Stuart initially supplied corrections and amendments to the Gospel History (1765) of the Rev. Robert Wait. His first independent work was the anonymous Historical Dissertation on the Antiquity of the English Constitution (1768) in which he traced English institutions to a German source. The second edition, which came out in January 1770, with a dedication to Lord Mansfield, bore Stuart's name on the title-page, and it was republished in 1778 and 1790. For this work he received from Edinburgh University on 16 November 1769 the degree of doctor of law.

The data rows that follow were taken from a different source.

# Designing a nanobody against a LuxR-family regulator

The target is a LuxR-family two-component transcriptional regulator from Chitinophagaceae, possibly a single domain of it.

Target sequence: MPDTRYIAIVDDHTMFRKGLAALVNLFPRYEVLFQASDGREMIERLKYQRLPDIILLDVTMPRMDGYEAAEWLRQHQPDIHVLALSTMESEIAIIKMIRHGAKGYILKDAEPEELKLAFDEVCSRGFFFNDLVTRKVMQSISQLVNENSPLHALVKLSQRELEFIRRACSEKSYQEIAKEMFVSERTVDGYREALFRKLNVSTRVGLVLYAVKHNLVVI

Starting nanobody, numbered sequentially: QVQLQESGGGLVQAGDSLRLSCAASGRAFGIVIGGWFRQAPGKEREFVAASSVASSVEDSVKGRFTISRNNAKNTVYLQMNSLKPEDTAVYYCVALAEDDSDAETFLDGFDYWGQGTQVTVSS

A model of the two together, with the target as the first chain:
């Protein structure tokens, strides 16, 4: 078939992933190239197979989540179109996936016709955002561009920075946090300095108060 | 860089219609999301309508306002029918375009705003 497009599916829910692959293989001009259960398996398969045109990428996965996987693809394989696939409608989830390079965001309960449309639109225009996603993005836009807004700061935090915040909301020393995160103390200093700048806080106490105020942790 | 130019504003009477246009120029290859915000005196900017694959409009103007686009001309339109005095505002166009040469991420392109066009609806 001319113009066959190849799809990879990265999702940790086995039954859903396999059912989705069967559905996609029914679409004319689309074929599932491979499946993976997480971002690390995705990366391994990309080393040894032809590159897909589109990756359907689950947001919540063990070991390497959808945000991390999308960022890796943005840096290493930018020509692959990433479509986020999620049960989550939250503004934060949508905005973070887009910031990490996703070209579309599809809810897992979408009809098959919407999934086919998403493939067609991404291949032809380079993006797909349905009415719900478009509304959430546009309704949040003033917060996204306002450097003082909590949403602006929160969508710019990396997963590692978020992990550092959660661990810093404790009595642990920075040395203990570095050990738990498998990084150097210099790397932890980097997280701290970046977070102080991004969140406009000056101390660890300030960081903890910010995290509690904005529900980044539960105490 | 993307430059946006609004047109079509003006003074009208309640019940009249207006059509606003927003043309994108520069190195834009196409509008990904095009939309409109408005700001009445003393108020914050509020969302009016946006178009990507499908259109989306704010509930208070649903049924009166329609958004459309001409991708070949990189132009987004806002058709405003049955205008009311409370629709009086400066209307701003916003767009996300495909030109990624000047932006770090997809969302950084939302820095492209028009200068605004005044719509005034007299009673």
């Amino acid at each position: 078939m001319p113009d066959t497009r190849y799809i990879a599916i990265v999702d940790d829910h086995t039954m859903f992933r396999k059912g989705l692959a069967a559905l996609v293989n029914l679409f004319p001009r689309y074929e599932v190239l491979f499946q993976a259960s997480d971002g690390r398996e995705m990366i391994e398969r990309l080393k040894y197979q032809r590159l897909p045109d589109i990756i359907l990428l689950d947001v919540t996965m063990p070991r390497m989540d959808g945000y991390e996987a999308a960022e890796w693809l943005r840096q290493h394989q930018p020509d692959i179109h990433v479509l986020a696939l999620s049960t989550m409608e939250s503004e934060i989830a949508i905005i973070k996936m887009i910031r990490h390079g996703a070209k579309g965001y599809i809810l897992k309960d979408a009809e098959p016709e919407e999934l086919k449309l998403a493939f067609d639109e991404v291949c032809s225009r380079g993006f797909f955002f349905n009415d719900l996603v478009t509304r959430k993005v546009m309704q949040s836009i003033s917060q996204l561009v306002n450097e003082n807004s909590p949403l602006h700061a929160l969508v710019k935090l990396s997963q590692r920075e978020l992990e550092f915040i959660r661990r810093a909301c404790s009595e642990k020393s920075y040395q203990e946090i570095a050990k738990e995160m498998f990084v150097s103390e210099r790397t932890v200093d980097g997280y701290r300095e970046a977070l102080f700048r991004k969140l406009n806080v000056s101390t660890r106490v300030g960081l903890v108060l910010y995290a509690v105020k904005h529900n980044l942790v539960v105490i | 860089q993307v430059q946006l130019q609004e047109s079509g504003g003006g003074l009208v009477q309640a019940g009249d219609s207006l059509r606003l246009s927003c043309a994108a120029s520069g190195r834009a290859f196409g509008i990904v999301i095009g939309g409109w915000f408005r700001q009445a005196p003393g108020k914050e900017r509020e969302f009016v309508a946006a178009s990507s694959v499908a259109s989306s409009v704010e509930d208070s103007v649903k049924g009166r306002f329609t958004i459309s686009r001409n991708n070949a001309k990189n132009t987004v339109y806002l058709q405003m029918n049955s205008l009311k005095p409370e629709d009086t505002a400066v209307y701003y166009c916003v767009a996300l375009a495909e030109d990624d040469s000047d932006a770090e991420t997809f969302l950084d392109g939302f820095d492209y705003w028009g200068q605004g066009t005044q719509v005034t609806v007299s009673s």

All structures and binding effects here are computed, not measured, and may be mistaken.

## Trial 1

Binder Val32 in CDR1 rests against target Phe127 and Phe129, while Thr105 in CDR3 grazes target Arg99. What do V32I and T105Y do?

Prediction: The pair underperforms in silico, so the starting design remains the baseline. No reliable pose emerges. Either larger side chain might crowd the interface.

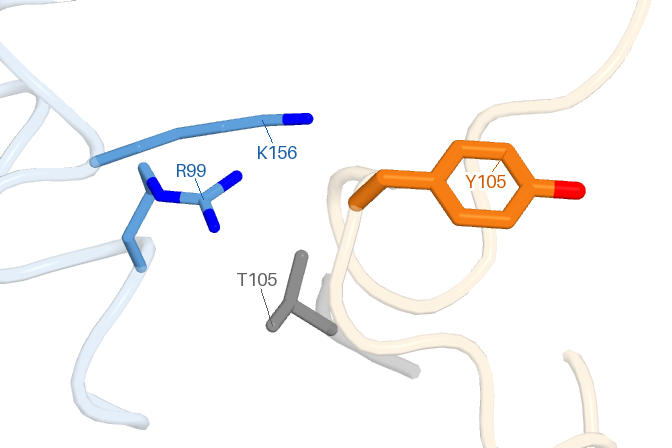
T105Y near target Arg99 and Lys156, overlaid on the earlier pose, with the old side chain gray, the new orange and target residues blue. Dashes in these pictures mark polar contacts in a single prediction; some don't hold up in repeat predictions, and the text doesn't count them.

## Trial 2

While based in London Stuart supervised the manuscripts of Nathaniel Hooke. From them he finished the fourth volume of Hooke's Roman History. which was published in 1771. After this Stuart temporarily abandoned review-writing for the study of philosophy and history. He appended in 1776 to the second edition of Francis Stoughton Sullivan's Lectures on the Constitution and Laws of England the authorities for the statements and a discourse on the government and laws of our country, and dedicated the volume to Lord North; the whole work was reissued at Portland, Maine, in 1805.

Stuart's major work, A View of Society in Europe, was published in 1778, and reprinted in 1782, 1783, 1792, and 1813, and a French translation by Antoine-Marie-Henri Boulard, came out in Paris in 1789, in two volumes. Letters from William Blackstone and Alexander Garden were added to the posthumous edition of 1792 by Stuart's father. In this dissertation Stuart followed Montesquieu. As a contributor to medievalism he is considered a pioneer, sharing with Thomas Hinton Burley Oldfield the conception of early Anglo-Saxon society as harbouring democratic habits.

In 1779 Stuart brought out, with a dedication to Lord Mount Stuart, Observations on the Public Law and Constitutional History of Scotland; and in 1780 he published his History of the Establishment of the Reformation in Scotland (reissued in 1796 and 1805). It was followed in 1782 by The History of Scotland from the Establishment of the Reformation till the Death of Queen Mary, which had a second edition in 1784, when he added to it his Observations on the Public Law of Scotland. These works were written with a narrative in the "balancing style" adopted from Samuel Johnson and Edward Gibbon. Stuart trailed his coat for Robertson, whom he openly challenged to reply to his defence of Queen Mary. Robertson retorted with a charge of plagiarism. The anonymous pamphlet Critical Observations Concerning the Scottish Historians Hume, Stuart, and Robertson (1782), sometimes attributed to Stuart himself, was at least by a friend or ally. It was slapped down by William Enfield in the Monthly Review.

Stuart did have a public ally in David Erskine, 11th Earl of Buchan, who made a point of praising him in a speech at the founding of the Society of Antiquaries of Scotland, in 1780. Stuart's Whig views were not unacceptable to Buchan. Another historian on the Whig side, whom Stuart found tolerable, was Sir John Dalrymple of Cousland.